**Task to carry out**
Look for the word "Tutor" in the data below, and copy every line that holds it.

**Material for the task**
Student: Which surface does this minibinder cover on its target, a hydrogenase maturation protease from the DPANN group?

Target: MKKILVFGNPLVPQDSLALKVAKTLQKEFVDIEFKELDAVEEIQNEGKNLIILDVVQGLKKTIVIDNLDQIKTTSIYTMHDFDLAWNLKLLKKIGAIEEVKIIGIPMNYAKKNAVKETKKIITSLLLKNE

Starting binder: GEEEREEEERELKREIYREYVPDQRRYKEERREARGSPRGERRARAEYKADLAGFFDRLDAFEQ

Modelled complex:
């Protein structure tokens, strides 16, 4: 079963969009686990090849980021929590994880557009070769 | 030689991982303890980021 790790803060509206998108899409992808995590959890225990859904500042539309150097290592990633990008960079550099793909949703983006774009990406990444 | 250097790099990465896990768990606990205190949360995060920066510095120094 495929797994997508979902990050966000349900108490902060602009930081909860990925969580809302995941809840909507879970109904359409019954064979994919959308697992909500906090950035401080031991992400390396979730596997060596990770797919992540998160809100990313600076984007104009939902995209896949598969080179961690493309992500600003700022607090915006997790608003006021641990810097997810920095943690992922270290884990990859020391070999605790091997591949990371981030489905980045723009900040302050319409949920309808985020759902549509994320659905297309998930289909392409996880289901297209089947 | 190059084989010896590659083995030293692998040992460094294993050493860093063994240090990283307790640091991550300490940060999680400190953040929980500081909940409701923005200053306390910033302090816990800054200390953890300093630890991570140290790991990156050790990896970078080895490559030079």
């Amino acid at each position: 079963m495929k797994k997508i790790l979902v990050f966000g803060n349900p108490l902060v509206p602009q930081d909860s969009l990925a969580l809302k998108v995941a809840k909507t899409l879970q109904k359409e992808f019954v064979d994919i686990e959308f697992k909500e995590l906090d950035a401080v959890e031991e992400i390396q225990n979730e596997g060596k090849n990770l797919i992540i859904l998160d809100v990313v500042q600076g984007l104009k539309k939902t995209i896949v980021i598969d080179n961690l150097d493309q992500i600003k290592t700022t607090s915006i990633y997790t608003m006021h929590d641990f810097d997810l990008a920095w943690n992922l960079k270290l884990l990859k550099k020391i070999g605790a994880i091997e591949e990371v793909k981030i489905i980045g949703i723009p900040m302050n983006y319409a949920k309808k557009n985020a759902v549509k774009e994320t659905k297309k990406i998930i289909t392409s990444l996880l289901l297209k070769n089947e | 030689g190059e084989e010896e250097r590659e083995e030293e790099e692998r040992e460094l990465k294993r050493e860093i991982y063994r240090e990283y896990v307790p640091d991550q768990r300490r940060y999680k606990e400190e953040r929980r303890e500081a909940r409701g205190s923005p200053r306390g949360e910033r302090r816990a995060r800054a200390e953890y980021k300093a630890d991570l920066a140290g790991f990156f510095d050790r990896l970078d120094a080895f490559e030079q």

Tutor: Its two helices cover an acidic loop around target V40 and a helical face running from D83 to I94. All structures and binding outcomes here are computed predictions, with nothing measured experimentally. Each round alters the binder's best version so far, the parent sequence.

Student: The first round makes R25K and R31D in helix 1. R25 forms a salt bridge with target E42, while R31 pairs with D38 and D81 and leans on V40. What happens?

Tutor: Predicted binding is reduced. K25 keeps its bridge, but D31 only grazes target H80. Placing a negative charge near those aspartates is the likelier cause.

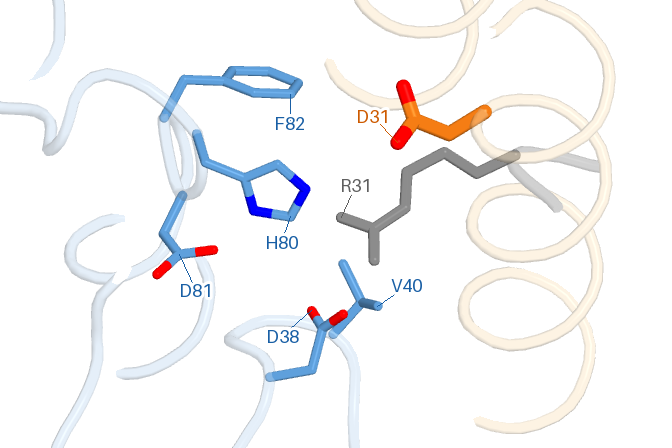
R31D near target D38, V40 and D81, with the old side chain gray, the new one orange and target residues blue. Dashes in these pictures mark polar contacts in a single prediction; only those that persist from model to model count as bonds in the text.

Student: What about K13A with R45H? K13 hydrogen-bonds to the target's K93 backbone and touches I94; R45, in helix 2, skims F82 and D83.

**Answer to this task**
Tutor: Its two helices cover an acidic loop around target V40 and a helical face running from D83 to I94. All structures and binding outcomes here are computed predictions, with nothing measured experimentally. Each round alters the binder's best version so far, the parent sequence.
Tutor: Predicted binding is reduced. K25 keeps its bridge, but D31 only grazes target H80. Placing a negative charge near those aspartates is the likelier cause.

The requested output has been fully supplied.